が、そんなサシャの心配をダーシャは鼻で笑い飛ばした。
「そんなの気にしなくていいわ。だってヴルタはね、世界の幼生でもあるの。ヴラヌスには三段階の成長過程があるって言ったでしょう? ヴルタの次の三番目が本当の意味のヴラヌスなのよ。で、そうしてヴラヌスになったら、勝手にこの世界からいなくなっちゃうんだから」
「…………ええと、どういうこと?」
「そうね、このハルバーチュ大陸がある世界自体がね、そのヴラヌスの一体だと言ったら分かりやすいかしら。この世界で世間が天空神クラールなんて呼んでるモノが、まさにそれなんだけど」
「…………」
話が理解を置き去りにして、遥か彼方へ飛んでいってしまっている。
サシャは机に乗り出していた体をゆっくりと戻し、そのままストンと椅子に腰かけた。
「うーん、どう言えば分かりやすいのかしら。ヴルタ……ラビリンスは自分のまわりに何層もの独自の亜空間を作って、その奥に引きこもっているでしょう?」
「……うん、ラビリンスは確かにそうしてるって言えるかも」
「ヴラヌスはそれがもっと大規模になった感じ? 今私たちがいるこの世界がいい例よ。ここはクラールと呼ばれているヴラヌスの個体、それが作った大掛かりな亜空間なの」
そこから続けられたダーシャの説明によれば、大陸各地にあるラビリンスは、この世界そのものであるクラールが自身の胎内で育てている、言ってみれば世界の子供のようなものらしい。
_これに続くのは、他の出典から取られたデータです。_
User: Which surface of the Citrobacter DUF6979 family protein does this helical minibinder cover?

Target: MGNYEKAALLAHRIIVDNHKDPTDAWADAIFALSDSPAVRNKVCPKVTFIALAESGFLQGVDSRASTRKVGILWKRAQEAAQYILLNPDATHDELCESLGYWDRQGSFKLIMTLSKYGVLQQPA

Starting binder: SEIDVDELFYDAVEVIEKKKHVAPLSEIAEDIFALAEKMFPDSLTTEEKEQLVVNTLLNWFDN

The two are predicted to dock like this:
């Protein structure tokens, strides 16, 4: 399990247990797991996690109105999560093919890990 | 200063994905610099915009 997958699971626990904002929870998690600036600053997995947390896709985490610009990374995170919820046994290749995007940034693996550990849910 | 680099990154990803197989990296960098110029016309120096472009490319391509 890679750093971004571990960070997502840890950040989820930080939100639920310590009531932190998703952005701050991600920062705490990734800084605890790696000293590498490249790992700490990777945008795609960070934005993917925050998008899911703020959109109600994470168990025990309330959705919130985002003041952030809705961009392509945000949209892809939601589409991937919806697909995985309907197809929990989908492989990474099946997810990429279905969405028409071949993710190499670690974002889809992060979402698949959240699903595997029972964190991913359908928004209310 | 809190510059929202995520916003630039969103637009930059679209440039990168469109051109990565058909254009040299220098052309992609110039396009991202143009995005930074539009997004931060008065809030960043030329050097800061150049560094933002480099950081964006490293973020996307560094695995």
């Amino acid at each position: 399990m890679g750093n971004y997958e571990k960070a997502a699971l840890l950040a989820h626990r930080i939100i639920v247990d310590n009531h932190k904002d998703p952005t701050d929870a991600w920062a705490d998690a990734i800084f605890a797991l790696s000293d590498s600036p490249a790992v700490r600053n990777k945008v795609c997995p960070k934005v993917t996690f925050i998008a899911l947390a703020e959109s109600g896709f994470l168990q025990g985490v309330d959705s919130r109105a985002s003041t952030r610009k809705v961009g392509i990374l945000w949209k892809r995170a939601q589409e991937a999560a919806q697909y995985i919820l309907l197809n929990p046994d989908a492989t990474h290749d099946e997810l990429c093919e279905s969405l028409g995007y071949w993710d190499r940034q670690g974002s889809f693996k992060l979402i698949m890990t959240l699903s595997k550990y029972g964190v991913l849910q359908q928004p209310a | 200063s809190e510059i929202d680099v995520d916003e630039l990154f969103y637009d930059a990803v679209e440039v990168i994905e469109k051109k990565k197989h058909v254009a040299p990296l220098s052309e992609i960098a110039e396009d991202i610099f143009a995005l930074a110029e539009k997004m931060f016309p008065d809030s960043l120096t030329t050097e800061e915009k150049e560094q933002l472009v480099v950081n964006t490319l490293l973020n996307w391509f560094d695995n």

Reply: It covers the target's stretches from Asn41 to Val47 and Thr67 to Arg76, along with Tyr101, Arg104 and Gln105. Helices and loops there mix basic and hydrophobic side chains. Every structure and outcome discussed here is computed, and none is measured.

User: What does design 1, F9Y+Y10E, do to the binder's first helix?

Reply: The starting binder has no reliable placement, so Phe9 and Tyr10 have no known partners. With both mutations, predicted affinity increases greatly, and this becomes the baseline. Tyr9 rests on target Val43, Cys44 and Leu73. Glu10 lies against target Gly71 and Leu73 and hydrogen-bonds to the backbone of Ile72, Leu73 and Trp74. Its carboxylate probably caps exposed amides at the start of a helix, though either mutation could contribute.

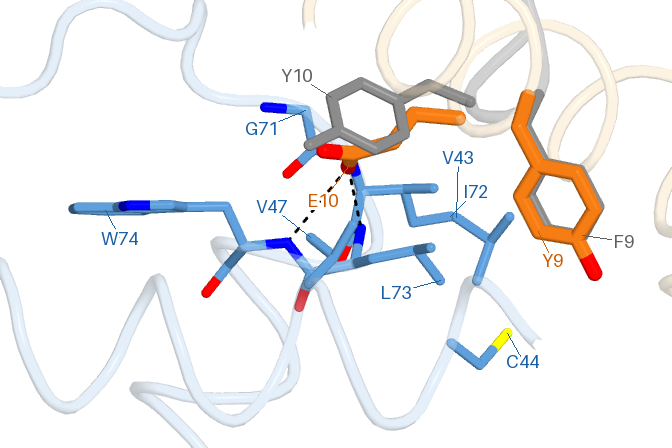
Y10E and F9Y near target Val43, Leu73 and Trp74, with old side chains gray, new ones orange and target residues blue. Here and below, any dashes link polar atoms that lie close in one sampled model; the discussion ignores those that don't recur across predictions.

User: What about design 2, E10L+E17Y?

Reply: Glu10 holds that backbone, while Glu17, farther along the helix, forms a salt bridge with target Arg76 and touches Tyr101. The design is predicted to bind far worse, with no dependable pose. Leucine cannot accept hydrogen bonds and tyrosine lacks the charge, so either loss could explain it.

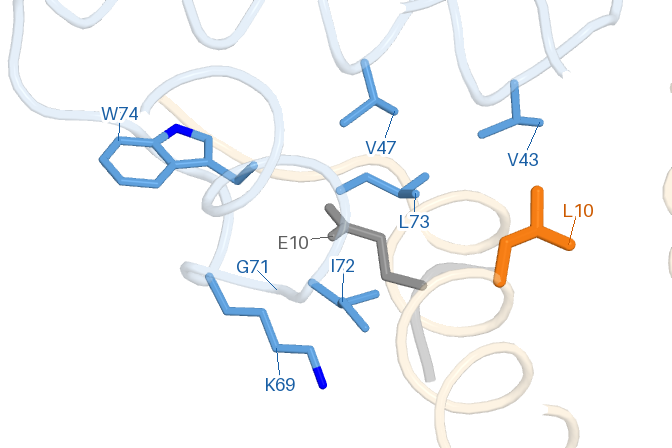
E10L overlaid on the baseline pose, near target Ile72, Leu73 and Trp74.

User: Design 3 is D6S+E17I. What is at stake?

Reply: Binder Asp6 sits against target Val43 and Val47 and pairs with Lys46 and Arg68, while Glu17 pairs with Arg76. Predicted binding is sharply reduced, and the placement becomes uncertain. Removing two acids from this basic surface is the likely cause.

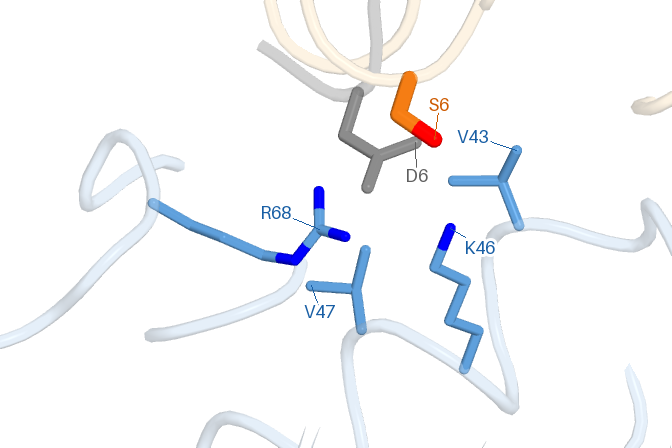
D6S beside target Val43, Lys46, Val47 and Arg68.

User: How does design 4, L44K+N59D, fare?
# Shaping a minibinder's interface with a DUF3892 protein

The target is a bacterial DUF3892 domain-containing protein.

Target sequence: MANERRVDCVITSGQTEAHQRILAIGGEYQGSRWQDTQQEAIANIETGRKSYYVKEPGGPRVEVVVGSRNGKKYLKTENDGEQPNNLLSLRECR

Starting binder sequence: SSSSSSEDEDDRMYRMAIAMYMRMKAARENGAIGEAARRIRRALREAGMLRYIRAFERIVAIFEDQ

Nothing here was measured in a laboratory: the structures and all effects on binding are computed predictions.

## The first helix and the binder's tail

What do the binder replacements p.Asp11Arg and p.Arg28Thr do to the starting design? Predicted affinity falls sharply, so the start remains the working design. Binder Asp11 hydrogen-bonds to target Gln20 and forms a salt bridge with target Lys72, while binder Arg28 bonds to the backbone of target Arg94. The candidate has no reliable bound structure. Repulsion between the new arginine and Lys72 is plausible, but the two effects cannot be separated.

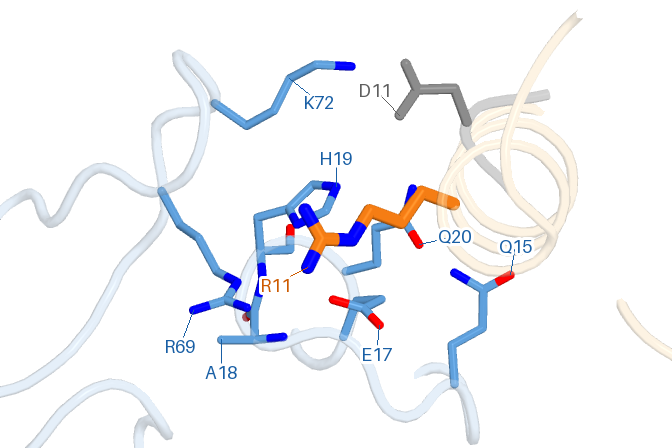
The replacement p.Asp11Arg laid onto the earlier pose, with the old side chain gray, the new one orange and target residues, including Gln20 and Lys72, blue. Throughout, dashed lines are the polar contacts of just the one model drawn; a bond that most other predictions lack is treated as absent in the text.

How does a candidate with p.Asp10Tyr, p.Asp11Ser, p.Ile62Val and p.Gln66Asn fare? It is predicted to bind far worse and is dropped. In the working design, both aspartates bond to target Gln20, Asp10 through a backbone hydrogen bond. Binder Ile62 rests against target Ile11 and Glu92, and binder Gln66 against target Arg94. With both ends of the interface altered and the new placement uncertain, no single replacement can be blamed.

それぞれが独自の亜空間を持っていて、歳月と共にゆっくりとそれを成長させている。そうやって母なるクラールの亜空間――つまりはこの世界――の中で成長をしていって、やがて外に出て新たな世界を形成していく。
それがヴラヌスという種族、世間の呼び名を借りれば「天空神」という種族の生態なのよ。
そうダーシャは断言した。
「けどね、今私たちが現実に住んでいるのは、この世界よ。何千何万という人が暮らしている、父さんや母さんが愛したこの世界なの。クラールは確かにこの世界という空間を創ったけど、それだけ。子であるヴルタもそこに勝手に寄生して、勝手に自分の都合で外に出ていってしまう存在。それにね、そんなヴラヌスは種族として何を糧にしていると思う?」
「何を糧に? ……なんか話が大きすぎて良く分からないよ」
「それはね、人の命よ」
さらりと口にされたその言葉に、サシャは目を見開いて絶句した。
「――今日は私、【ゾーン】を使ったでしょう? 領域化した空間の中で死んだものの命から力を貰えるアレは、ある程度成長したヴラヌス特有の能力なの」
「……そういえば、シルヴィエが言ってたかも。ラビリンスに転移スフィアやら帰還の宝珠やらの便利なものがあるのは、呼び込んだ探索者の命をそのラビリンスが喰らうため。そんな説があるって」
「そう、昔から言われているそれは真実ね。ラビリンスはそうやって探索者をおびき寄せ、自分の亜空間の中で死んだ人間から【ゾーン】を使ってその生命を啜っているってわけ。ラビリンス内の果樹も魔鉱石もみんな、人間をおびき寄せるための餌なのよ。つまりヴラヌスという種族からみれば」
「……種族からみれば?」
恐々とした囁きで続きを尋ねるサシャに、ダーシャは忌々しそうに眉をしかめてこう答えた。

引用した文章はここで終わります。